_TRY IT_. Each line below with the string "helix" should be copied.

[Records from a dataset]
· · · · ·
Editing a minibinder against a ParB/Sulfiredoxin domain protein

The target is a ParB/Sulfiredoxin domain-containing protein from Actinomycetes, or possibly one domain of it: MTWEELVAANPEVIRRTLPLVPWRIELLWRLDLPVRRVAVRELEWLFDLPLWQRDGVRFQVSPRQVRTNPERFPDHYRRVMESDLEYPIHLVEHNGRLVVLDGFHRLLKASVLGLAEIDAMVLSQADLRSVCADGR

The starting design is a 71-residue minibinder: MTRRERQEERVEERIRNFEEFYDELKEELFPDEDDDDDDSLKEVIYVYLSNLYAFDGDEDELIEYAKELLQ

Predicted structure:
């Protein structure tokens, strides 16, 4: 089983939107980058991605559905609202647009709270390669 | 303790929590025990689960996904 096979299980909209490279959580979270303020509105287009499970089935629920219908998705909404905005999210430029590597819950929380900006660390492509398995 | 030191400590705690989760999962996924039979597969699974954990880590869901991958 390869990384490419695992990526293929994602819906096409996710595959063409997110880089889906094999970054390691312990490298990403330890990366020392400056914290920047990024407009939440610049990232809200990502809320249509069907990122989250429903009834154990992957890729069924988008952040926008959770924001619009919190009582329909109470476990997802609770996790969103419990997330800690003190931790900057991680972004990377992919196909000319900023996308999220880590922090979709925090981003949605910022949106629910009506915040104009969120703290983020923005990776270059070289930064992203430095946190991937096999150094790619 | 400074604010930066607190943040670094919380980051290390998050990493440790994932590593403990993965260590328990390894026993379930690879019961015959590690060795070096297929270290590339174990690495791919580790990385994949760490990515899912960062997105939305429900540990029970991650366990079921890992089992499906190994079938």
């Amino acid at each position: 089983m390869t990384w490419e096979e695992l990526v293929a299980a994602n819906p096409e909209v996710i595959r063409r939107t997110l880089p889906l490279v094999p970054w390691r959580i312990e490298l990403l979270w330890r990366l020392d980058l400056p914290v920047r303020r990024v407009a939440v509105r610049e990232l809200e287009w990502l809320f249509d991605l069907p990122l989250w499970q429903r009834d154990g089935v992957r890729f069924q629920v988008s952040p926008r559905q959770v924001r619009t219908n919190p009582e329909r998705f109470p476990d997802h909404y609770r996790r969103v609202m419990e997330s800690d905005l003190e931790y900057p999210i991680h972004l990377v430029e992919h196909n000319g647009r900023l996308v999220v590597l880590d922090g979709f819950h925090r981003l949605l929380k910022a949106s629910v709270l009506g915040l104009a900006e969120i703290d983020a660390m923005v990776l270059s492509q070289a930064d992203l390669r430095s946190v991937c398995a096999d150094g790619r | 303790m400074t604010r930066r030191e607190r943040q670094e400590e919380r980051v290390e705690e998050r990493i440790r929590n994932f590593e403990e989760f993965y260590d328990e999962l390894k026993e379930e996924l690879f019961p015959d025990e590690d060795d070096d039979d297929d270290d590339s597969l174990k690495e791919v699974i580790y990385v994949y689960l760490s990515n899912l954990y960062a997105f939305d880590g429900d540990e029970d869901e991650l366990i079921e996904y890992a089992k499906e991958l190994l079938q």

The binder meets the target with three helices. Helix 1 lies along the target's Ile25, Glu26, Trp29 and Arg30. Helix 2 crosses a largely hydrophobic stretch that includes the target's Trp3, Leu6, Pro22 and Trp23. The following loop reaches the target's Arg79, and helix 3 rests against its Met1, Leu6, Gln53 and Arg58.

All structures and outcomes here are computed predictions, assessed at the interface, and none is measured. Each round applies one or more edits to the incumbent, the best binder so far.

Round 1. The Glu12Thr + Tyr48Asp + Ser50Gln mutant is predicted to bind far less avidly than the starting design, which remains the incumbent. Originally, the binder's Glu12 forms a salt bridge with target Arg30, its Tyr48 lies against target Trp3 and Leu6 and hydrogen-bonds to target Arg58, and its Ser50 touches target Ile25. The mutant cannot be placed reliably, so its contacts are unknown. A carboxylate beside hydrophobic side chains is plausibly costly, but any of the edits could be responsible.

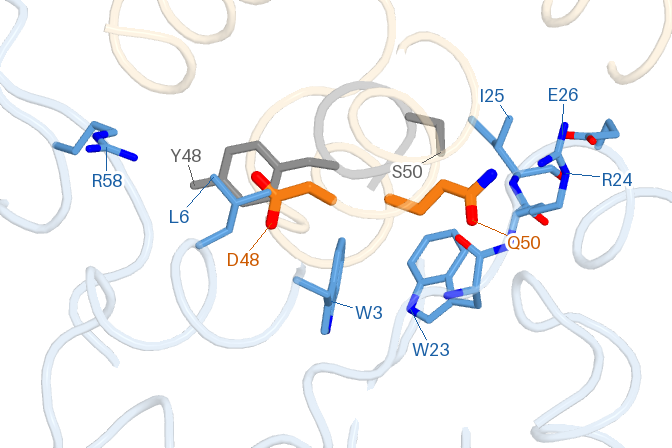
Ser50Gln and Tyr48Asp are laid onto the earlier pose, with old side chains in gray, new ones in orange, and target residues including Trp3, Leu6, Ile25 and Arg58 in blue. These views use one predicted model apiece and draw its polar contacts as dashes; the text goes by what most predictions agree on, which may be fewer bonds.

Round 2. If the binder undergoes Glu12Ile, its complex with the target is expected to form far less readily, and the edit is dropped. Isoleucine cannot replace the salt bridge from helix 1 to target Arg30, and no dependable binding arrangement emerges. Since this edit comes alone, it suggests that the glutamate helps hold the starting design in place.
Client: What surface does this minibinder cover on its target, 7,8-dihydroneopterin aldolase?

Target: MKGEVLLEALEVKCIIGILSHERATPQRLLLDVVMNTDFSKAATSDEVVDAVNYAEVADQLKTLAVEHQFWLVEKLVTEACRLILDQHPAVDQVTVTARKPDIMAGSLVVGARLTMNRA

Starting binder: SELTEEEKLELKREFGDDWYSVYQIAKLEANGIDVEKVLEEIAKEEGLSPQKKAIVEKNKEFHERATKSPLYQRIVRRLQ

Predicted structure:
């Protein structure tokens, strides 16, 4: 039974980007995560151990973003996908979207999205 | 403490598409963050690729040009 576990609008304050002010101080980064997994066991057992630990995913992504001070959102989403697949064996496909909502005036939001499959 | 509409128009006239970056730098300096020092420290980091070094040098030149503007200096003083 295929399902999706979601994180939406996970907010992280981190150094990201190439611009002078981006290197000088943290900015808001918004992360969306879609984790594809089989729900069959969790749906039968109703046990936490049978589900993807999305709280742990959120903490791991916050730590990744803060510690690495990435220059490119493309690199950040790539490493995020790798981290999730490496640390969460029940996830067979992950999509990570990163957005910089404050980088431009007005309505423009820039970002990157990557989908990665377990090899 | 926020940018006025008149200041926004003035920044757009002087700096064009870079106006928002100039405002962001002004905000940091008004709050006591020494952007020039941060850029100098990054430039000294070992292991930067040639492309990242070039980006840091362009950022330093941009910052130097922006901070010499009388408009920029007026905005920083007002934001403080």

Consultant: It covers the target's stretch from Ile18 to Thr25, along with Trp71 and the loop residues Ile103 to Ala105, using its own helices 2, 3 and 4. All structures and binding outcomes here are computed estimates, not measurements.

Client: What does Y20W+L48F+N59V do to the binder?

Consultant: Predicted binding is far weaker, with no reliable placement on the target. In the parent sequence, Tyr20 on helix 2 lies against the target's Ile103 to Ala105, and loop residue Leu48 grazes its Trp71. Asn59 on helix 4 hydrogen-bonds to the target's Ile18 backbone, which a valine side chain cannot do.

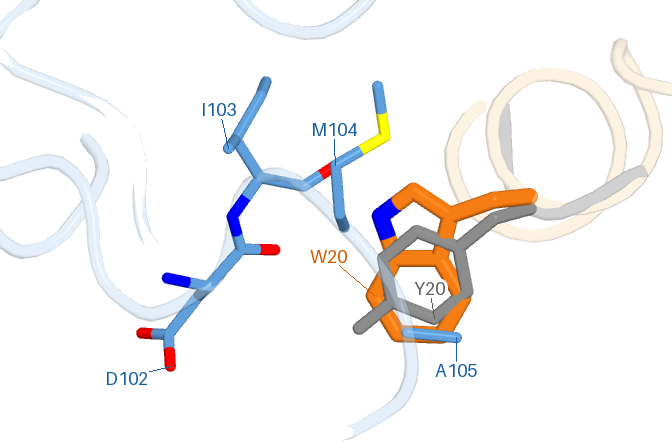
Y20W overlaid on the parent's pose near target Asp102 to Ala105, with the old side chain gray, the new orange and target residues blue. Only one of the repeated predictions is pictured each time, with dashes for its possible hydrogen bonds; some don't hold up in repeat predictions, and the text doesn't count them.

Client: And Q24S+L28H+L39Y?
· · · · ·
_ANSWER TO THE PROBLEM_.
The binder meets the target with three helices. Helix 1 lies along the target's Ile25, Glu26, Trp29 and Arg30. Helix 2 crosses a largely hydrophobic stretch that includes the target's Trp3, Leu6, Pro22 and Trp23. The following loop reaches the target's Arg79, and helix 3 rests against its Met1, Leu6, Gln53 and Arg58.
Round 2. If the binder undergoes Glu12Ile, its complex with the target is expected to form far less readily, and the edit is dropped. Isoleucine cannot replace the salt bridge from helix 1 to target Arg30, and no dependable binding arrangement emerges. Since this edit comes alone, it suggests that the glutamate helps hold the starting design in place.
Consultant: Predicted binding is far weaker, with no reliable placement on the target. In the parent sequence, Tyr20 on helix 2 lies against the target's Ile103 to Ala105, and loop residue Leu48 grazes its Trp71. Asn59 on helix 4 hydrogen-bonds to the target's Ile18 backbone, which a valine side chain cannot do.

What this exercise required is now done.